* **Task goal**: Find the line below with "Trial 5 isolated" and the line with "F99I and S33G". Output them and the lines between, exactly, but not the pictures.

* **Materials provided**:
────────────────────────────────────────

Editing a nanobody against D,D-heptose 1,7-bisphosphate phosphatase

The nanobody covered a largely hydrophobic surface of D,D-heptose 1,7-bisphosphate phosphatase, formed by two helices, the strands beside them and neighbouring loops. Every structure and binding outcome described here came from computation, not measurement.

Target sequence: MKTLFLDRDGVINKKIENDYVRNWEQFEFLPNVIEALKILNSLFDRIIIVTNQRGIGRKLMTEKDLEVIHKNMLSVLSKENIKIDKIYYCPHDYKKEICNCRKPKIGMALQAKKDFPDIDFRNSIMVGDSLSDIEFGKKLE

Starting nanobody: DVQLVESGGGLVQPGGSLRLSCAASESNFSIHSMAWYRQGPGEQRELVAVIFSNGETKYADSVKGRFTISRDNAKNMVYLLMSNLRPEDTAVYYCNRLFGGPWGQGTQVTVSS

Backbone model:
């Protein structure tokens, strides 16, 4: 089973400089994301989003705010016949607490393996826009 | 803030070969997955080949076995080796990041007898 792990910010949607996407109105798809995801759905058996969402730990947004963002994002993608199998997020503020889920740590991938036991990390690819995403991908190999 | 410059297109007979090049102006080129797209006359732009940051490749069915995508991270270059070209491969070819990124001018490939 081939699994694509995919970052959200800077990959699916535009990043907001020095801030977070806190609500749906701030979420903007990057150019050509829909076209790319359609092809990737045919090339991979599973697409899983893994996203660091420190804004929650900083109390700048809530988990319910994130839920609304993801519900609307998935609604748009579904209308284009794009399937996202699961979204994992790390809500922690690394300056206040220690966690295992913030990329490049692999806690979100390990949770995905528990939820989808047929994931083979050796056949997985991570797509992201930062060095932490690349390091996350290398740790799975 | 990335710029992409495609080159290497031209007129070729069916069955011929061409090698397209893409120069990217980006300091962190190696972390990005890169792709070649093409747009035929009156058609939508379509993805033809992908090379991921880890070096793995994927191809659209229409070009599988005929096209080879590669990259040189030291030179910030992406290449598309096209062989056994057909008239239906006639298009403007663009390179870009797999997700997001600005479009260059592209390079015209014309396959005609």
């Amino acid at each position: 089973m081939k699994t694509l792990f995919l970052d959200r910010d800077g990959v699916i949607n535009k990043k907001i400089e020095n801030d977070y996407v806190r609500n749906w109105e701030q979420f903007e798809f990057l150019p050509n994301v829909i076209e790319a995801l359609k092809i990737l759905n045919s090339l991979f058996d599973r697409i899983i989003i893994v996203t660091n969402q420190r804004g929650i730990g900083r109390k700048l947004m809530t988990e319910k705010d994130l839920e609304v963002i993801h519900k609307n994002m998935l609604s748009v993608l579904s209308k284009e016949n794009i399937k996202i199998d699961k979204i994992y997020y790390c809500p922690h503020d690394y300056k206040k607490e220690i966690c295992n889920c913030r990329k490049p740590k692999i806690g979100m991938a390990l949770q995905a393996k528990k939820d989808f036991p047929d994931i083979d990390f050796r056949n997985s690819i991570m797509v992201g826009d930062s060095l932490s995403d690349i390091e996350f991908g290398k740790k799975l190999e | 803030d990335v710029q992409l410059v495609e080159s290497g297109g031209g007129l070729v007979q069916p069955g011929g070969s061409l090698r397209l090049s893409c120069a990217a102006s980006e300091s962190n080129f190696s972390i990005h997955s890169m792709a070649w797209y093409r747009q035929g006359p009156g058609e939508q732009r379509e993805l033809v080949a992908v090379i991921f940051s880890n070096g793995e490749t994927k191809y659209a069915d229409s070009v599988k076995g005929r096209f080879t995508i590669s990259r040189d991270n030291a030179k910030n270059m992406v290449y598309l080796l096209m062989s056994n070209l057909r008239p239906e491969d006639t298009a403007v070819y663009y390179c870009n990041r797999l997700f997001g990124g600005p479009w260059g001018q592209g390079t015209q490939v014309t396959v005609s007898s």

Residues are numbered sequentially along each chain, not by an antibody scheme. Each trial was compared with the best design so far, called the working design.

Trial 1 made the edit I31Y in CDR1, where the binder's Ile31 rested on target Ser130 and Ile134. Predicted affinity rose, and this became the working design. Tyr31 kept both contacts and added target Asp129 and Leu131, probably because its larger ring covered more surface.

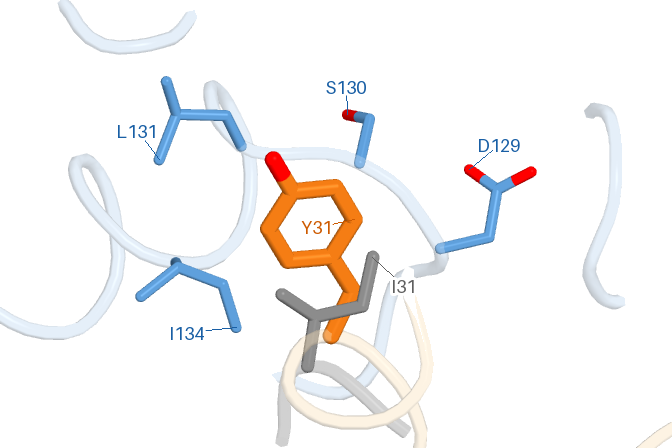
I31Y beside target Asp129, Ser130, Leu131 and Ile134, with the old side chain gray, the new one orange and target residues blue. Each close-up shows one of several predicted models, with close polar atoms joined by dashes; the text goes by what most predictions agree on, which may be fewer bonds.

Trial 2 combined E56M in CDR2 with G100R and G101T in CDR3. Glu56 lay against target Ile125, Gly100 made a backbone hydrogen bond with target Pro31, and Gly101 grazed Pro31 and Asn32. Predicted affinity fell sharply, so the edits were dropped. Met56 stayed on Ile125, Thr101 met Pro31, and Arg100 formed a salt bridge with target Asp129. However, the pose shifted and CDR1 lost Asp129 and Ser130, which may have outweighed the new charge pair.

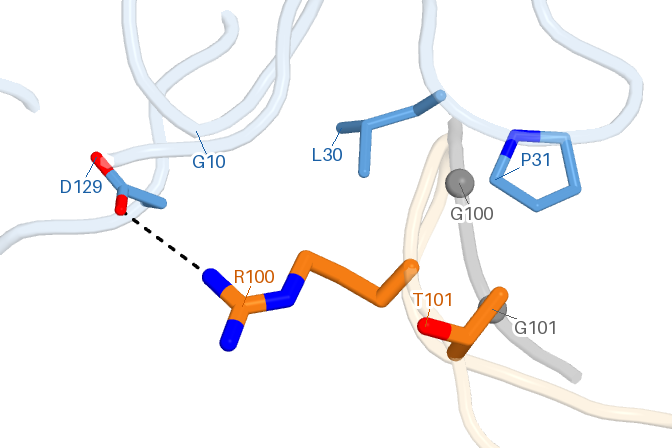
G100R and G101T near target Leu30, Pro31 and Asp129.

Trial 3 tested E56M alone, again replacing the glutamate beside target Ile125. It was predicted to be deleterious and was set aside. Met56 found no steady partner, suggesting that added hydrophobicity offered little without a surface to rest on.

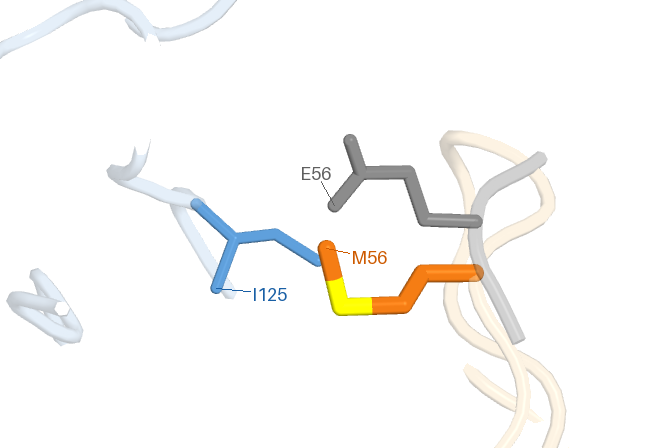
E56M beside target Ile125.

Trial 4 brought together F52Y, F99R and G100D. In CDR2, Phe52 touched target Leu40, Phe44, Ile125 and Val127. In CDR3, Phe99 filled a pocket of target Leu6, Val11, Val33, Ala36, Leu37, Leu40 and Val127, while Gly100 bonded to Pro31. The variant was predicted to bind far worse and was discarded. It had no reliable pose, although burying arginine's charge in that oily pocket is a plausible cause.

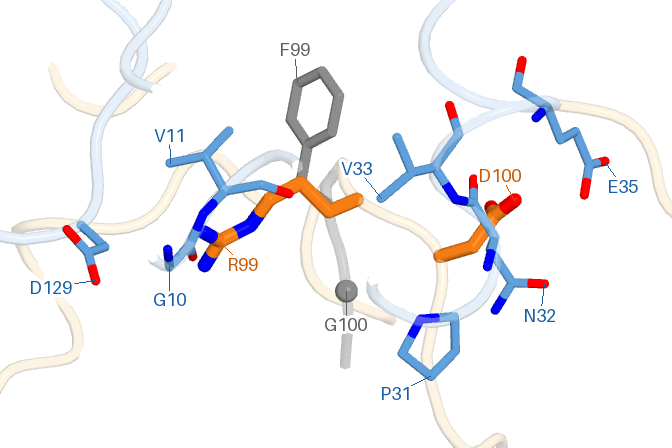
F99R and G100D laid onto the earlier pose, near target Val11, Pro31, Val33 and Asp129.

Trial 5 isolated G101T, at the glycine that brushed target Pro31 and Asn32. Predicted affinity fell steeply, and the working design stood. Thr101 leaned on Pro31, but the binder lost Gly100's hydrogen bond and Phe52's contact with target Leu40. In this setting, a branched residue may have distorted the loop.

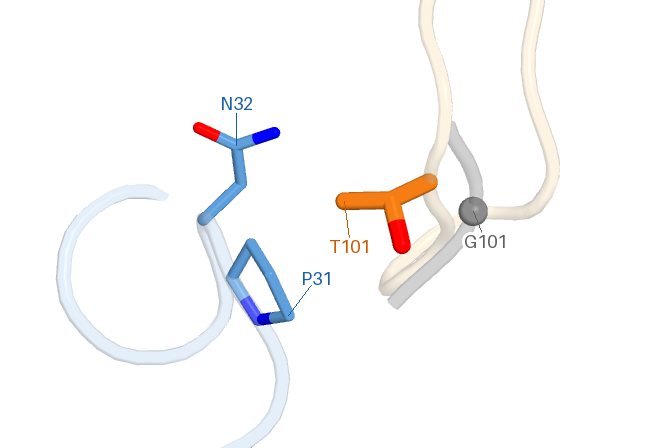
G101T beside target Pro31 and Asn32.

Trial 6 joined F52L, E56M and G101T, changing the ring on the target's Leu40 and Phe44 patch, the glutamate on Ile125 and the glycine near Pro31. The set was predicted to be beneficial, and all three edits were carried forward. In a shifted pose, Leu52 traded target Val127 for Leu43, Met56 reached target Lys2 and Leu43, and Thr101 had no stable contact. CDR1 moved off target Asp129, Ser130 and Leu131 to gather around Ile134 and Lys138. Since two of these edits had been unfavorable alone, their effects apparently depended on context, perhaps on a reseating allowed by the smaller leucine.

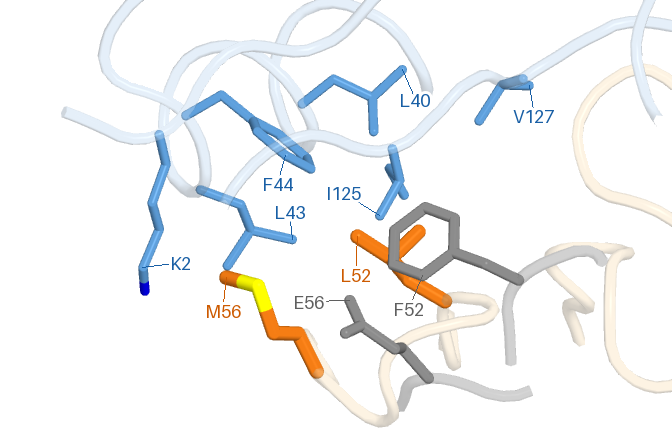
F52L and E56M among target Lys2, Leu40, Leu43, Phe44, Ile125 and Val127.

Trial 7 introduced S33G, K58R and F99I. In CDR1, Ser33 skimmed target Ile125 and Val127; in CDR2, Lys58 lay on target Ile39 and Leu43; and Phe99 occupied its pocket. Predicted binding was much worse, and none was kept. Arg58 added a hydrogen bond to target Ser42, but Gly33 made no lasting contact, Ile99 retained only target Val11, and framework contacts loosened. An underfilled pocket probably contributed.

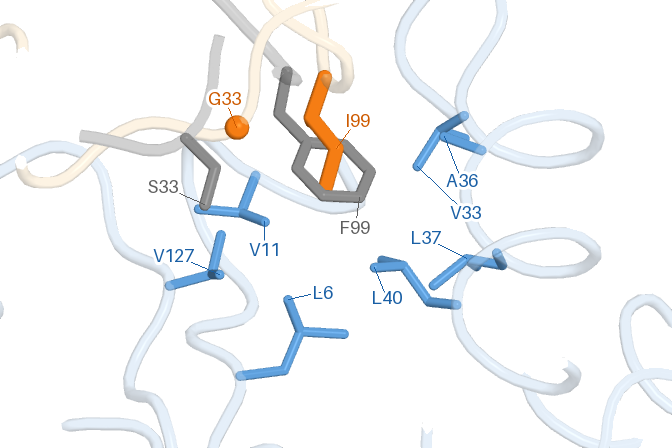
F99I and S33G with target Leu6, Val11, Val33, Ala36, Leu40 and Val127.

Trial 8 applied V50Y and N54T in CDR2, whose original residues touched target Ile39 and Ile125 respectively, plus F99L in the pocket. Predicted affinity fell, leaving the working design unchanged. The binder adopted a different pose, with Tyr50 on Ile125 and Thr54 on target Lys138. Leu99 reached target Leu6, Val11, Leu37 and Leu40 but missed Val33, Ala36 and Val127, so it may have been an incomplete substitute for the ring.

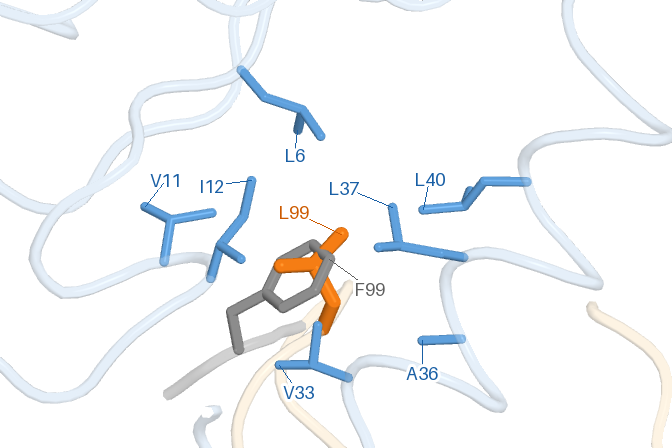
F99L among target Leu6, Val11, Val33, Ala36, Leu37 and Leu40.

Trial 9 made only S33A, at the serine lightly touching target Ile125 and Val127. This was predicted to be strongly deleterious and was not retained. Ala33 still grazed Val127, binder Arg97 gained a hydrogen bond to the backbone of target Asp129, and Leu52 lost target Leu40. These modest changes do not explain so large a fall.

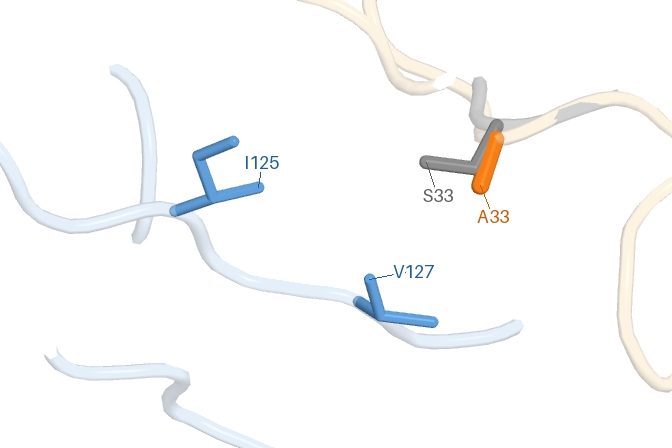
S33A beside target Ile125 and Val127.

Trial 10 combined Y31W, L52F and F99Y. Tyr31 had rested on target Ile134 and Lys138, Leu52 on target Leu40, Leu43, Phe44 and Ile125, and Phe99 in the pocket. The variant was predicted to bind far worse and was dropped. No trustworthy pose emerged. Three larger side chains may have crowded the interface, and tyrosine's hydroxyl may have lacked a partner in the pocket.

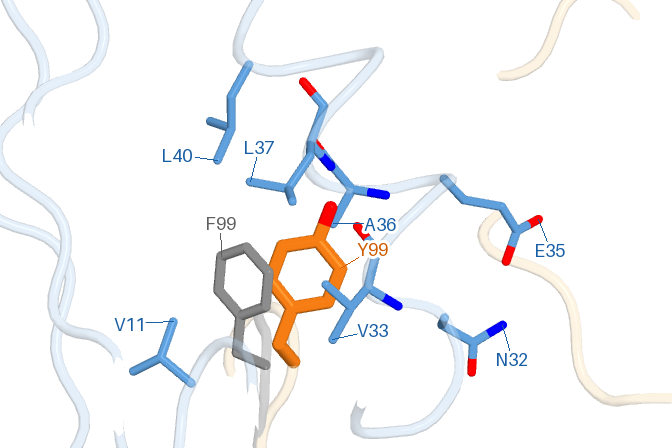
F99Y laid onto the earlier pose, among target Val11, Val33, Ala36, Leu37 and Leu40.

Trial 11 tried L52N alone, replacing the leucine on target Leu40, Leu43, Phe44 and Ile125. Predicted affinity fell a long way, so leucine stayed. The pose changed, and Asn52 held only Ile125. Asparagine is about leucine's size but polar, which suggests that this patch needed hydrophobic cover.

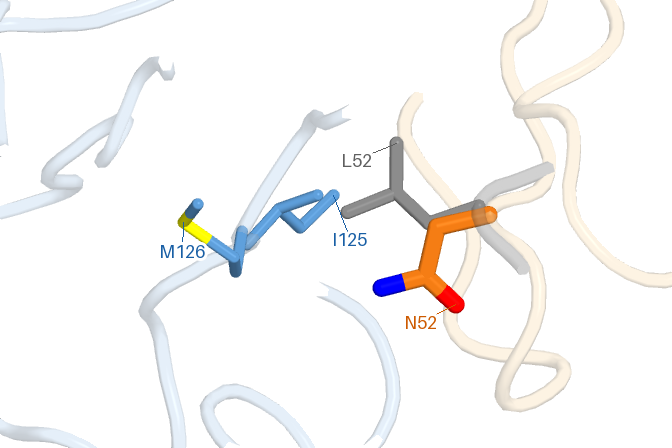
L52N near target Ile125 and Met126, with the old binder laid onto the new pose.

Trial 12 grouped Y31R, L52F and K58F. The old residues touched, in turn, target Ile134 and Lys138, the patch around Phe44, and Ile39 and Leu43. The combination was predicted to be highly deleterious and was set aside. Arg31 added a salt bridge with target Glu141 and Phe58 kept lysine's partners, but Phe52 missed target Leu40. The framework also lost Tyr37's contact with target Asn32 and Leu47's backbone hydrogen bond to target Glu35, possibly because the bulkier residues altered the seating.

────────────────────────────────────────

* **Solution to this exercise**:
Trial 5 isolated G101T, at the glycine that brushed target Pro31 and Asn32. Predicted affinity fell steeply, and the working design stood. Thr101 leaned on Pro31, but the binder lost Gly100's hydrogen bond and Phe52's contact with target Leu40. In this setting, a branched residue may have distorted the loop.

G101T beside target Pro31 and Asn32.

Trial 6 joined F52L, E56M and G101T, changing the ring on the target's Leu40 and Phe44 patch, the glutamate on Ile125 and the glycine near Pro31. The set was predicted to be beneficial, and all three edits were carried forward. In a shifted pose, Leu52 traded target Val127 for Leu43, Met56 reached target Lys2 and Leu43, and Thr101 had no stable contact. CDR1 moved off target Asp129, Ser130 and Leu131 to gather around Ile134 and Lys138. Since two of these edits had been unfavorable alone, their effects apparently depended on context, perhaps on a reseating allowed by the smaller leucine.

F52L and E56M among target Lys2, Leu40, Leu43, Phe44, Ile125 and Val127.

Trial 7 introduced S33G, K58R and F99I. In CDR1, Ser33 skimmed target Ile125 and Val127; in CDR2, Lys58 lay on target Ile39 and Leu43; and Phe99 occupied its pocket. Predicted binding was much worse, and none was kept. Arg58 added a hydrogen bond to target Ser42, but Gly33 made no lasting contact, Ile99 retained only target Val11, and framework contacts loosened. An underfilled pocket probably contributed.

F99I and S33G with target Leu6, Val11, Val33, Ala36, Leu40 and Val127.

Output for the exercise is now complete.